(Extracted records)
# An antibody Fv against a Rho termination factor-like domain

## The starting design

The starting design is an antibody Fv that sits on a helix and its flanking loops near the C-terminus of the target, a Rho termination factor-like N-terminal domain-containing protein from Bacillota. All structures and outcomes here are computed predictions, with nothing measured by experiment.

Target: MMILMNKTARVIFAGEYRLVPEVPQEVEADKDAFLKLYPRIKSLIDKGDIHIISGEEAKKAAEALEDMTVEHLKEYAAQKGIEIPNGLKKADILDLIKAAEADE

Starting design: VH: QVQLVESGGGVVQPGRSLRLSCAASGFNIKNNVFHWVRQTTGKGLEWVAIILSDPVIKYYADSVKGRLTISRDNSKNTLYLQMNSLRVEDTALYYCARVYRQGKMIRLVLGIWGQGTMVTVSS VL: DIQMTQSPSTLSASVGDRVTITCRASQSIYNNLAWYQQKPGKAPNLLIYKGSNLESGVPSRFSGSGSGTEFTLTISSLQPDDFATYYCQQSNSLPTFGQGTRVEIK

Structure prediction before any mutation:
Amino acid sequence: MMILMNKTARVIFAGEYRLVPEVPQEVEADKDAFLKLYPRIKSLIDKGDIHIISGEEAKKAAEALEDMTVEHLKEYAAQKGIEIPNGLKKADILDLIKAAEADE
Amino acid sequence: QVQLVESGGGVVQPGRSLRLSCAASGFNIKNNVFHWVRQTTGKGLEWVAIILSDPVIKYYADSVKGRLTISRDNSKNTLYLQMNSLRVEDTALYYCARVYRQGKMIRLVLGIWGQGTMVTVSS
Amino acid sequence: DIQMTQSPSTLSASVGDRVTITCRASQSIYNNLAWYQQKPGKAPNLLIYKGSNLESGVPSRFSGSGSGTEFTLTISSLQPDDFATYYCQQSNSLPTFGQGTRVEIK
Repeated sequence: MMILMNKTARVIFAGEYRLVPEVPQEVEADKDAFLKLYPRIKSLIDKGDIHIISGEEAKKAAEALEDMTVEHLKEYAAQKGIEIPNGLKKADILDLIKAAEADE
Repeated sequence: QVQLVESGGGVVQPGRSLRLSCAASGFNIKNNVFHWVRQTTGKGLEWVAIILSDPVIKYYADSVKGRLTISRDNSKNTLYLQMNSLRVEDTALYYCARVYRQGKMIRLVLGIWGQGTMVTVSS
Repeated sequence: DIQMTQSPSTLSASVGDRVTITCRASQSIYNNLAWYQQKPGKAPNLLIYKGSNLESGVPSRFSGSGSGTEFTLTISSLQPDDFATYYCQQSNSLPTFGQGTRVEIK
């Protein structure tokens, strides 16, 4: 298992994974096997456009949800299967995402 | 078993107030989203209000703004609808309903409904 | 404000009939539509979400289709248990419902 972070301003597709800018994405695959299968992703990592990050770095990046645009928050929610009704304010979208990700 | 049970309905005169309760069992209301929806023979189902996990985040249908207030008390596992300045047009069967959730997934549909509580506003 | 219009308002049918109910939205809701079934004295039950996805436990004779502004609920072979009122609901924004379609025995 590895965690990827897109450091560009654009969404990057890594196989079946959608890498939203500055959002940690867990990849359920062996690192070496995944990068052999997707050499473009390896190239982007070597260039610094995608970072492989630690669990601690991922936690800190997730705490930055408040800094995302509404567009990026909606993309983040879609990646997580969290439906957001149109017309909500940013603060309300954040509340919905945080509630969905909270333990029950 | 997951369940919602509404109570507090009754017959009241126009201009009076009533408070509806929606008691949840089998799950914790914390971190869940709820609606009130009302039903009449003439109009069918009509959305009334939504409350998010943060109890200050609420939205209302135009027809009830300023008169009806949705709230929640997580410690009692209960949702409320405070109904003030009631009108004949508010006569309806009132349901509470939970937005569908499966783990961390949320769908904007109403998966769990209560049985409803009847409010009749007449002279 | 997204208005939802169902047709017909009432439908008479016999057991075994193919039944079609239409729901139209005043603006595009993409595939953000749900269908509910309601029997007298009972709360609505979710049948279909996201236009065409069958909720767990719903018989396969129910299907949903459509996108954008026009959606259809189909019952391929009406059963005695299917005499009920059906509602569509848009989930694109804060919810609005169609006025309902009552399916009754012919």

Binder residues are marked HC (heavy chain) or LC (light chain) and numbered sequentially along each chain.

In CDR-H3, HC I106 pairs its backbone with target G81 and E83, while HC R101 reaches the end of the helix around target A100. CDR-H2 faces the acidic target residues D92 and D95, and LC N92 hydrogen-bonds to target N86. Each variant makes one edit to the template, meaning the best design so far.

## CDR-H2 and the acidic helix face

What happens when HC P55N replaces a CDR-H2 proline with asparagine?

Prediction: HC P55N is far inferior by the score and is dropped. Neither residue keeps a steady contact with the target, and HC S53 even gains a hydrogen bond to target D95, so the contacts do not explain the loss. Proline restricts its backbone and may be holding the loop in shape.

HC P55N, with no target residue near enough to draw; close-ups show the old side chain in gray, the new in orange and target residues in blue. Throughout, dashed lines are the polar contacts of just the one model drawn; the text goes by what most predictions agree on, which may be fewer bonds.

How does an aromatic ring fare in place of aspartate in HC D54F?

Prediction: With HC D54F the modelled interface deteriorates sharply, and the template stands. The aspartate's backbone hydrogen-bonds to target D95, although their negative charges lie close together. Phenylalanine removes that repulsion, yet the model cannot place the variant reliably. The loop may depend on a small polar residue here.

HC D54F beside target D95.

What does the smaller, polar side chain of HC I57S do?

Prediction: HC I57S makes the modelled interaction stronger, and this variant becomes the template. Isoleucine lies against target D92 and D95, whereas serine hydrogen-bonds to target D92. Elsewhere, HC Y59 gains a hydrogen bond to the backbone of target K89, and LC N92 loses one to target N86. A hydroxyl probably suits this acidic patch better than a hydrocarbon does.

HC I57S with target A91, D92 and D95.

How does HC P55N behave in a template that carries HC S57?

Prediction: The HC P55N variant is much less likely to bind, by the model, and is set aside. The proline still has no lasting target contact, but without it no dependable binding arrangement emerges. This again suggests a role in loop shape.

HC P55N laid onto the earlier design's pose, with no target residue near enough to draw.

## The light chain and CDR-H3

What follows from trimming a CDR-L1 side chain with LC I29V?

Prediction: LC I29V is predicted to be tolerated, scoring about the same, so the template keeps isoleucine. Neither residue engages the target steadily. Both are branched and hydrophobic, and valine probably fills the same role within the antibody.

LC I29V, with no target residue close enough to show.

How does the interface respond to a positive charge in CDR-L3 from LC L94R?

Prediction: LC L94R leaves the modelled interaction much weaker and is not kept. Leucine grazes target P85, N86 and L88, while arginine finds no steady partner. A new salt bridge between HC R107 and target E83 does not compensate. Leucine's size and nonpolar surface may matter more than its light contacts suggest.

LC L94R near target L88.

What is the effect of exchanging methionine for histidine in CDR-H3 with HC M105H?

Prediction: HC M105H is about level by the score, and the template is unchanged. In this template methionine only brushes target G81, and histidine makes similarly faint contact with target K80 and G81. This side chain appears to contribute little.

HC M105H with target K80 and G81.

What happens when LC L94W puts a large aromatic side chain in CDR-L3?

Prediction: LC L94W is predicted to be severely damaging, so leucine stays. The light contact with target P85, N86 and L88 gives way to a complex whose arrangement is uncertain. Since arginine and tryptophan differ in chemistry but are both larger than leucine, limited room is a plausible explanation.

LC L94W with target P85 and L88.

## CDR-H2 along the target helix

WHAT THE TASK ASKS:
While keeping every line the same, please copy out all the records.

YOUR SOLUTION:
# An antibody Fv against a Rho termination factor-like domain

## The starting design

The starting design is an antibody Fv that sits on a helix and its flanking loops near the C-terminus of the target, a Rho termination factor-like N-terminal domain-containing protein from Bacillota. All structures and outcomes here are computed predictions, with nothing measured by experiment.

Target: MMILMNKTARVIFAGEYRLVPEVPQEVEADKDAFLKLYPRIKSLIDKGDIHIISGEEAKKAAEALEDMTVEHLKEYAAQKGIEIPNGLKKADILDLIKAAEADE

Starting design: VH: QVQLVESGGGVVQPGRSLRLSCAASGFNIKNNVFHWVRQTTGKGLEWVAIILSDPVIKYYADSVKGRLTISRDNSKNTLYLQMNSLRVEDTALYYCARVYRQGKMIRLVLGIWGQGTMVTVSS VL: DIQMTQSPSTLSASVGDRVTITCRASQSIYNNLAWYQQKPGKAPNLLIYKGSNLESGVPSRFSGSGSGTEFTLTISSLQPDDFATYYCQQSNSLPTFGQGTRVEIK

Structure prediction before any mutation:
Amino acid sequence: MMILMNKTARVIFAGEYRLVPEVPQEVEADKDAFLKLYPRIKSLIDKGDIHIISGEEAKKAAEALEDMTVEHLKEYAAQKGIEIPNGLKKADILDLIKAAEADE
Amino acid sequence: QVQLVESGGGVVQPGRSLRLSCAASGFNIKNNVFHWVRQTTGKGLEWVAIILSDPVIKYYADSVKGRLTISRDNSKNTLYLQMNSLRVEDTALYYCARVYRQGKMIRLVLGIWGQGTMVTVSS
Amino acid sequence: DIQMTQSPSTLSASVGDRVTITCRASQSIYNNLAWYQQKPGKAPNLLIYKGSNLESGVPSRFSGSGSGTEFTLTISSLQPDDFATYYCQQSNSLPTFGQGTRVEIK
Repeated sequence: MMILMNKTARVIFAGEYRLVPEVPQEVEADKDAFLKLYPRIKSLIDKGDIHIISGEEAKKAAEALEDMTVEHLKEYAAQKGIEIPNGLKKADILDLIKAAEADE
Repeated sequence: QVQLVESGGGVVQPGRSLRLSCAASGFNIKNNVFHWVRQTTGKGLEWVAIILSDPVIKYYADSVKGRLTISRDNSKNTLYLQMNSLRVEDTALYYCARVYRQGKMIRLVLGIWGQGTMVTVSS
Repeated sequence: DIQMTQSPSTLSASVGDRVTITCRASQSIYNNLAWYQQKPGKAPNLLIYKGSNLESGVPSRFSGSGSGTEFTLTISSLQPDDFATYYCQQSNSLPTFGQGTRVEIK
């Protein structure tokens, strides 16, 4: 298992994974096997456009949800299967995402 | 078993107030989203209000703004609808309903409904 | 404000009939539509979400289709248990419902 972070301003597709800018994405695959299968992703990592990050770095990046645009928050929610009704304010979208990700 | 049970309905005169309760069992209301929806023979189902996990985040249908207030008390596992300045047009069967959730997934549909509580506003 | 219009308002049918109910939205809701079934004295039950996805436990004779502004609920072979009122609901924004379609025995 590895965690990827897109450091560009654009969404990057890594196989079946959608890498939203500055959002940690867990990849359920062996690192070496995944990068052999997707050499473009390896190239982007070597260039610094995608970072492989630690669990601690991922936690800190997730705490930055408040800094995302509404567009990026909606993309983040879609990646997580969290439906957001149109017309909500940013603060309300954040509340919905945080509630969905909270333990029950 | 997951369940919602509404109570507090009754017959009241126009201009009076009533408070509806929606008691949840089998799950914790914390971190869940709820609606009130009302039903009449003439109009069918009509959305009334939504409350998010943060109890200050609420939205209302135009027809009830300023008169009806949705709230929640997580410690009692209960949702409320405070109904003030009631009108004949508010006569309806009132349901509470939970937005569908499966783990961390949320769908904007109403998966769990209560049985409803009847409010009749007449002279 | 997204208005939802169902047709017909009432439908008479016999057991075994193919039944079609239409729901139209005043603006595009993409595939953000749900269908509910309601029997007298009972709360609505979710049948279909996201236009065409069958909720767990719903018989396969129910299907949903459509996108954008026009959606259809189909019952391929009406059963005695299917005499009920059906509602569509848009989930694109804060919810609005169609006025309902009552399916009754012919």

Binder residues are marked HC (heavy chain) or LC (light chain) and numbered sequentially along each chain.

In CDR-H3, HC I106 pairs its backbone with target G81 and E83, while HC R101 reaches the end of the helix around target A100. CDR-H2 faces the acidic target residues D92 and D95, and LC N92 hydrogen-bonds to target N86. Each variant makes one edit to the template, meaning the best design so far.

## CDR-H2 and the acidic helix face

What happens when HC P55N replaces a CDR-H2 proline with asparagine?

Prediction: HC P55N is far inferior by the score and is dropped. Neither residue keeps a steady contact with the target, and HC S53 even gains a hydrogen bond to target D95, so the contacts do not explain the loss. Proline restricts its backbone and may be holding the loop in shape.

HC P55N, with no target residue near enough to draw; close-ups show the old side chain in gray, the new in orange and target residues in blue. Throughout, dashed lines are the polar contacts of just the one model drawn; the text goes by what most predictions agree on, which may be fewer bonds.

How does an aromatic ring fare in place of aspartate in HC D54F?

Prediction: With HC D54F the modelled interface deteriorates sharply, and the template stands. The aspartate's backbone hydrogen-bonds to target D95, although their negative charges lie close together. Phenylalanine removes that repulsion, yet the model cannot place the variant reliably. The loop may depend on a small polar residue here.

HC D54F beside target D95.

What does the smaller, polar side chain of HC I57S do?

Prediction: HC I57S makes the modelled interaction stronger, and this variant becomes the template. Isoleucine lies against target D92 and D95, whereas serine hydrogen-bonds to target D92. Elsewhere, HC Y59 gains a hydrogen bond to the backbone of target K89, and LC N92 loses one to target N86. A hydroxyl probably suits this acidic patch better than a hydrocarbon does.

HC I57S with target A91, D92 and D95.

How does HC P55N behave in a template that carries HC S57?

Prediction: The HC P55N variant is much less likely to bind, by the model, and is set aside. The proline still has no lasting target contact, but without it no dependable binding arrangement emerges. This again suggests a role in loop shape.

HC P55N laid onto the earlier design's pose, with no target residue near enough to draw.

## The light chain and CDR-H3

What follows from trimming a CDR-L1 side chain with LC I29V?

Prediction: LC I29V is predicted to be tolerated, scoring about the same, so the template keeps isoleucine. Neither residue engages the target steadily. Both are branched and hydrophobic, and valine probably fills the same role within the antibody.

LC I29V, with no target residue close enough to show.

How does the interface respond to a positive charge in CDR-L3 from LC L94R?

Prediction: LC L94R leaves the modelled interaction much weaker and is not kept. Leucine grazes target P85, N86 and L88, while arginine finds no steady partner. A new salt bridge between HC R107 and target E83 does not compensate. Leucine's size and nonpolar surface may matter more than its light contacts suggest.

LC L94R near target L88.

What is the effect of exchanging methionine for histidine in CDR-H3 with HC M105H?

Prediction: HC M105H is about level by the score, and the template is unchanged. In this template methionine only brushes target G81, and histidine makes similarly faint contact with target K80 and G81. This side chain appears to contribute little.

HC M105H with target K80 and G81.

What happens when LC L94W puts a large aromatic side chain in CDR-L3?

Prediction: LC L94W is predicted to be severely damaging, so leucine stays. The light contact with target P85, N86 and L88 gives way to a complex whose arrangement is uncertain. Since arginine and tryptophan differ in chemistry but are both larger than leucine, limited room is a plausible explanation.

LC L94W with target P85 and L88.

## CDR-H2 along the target helix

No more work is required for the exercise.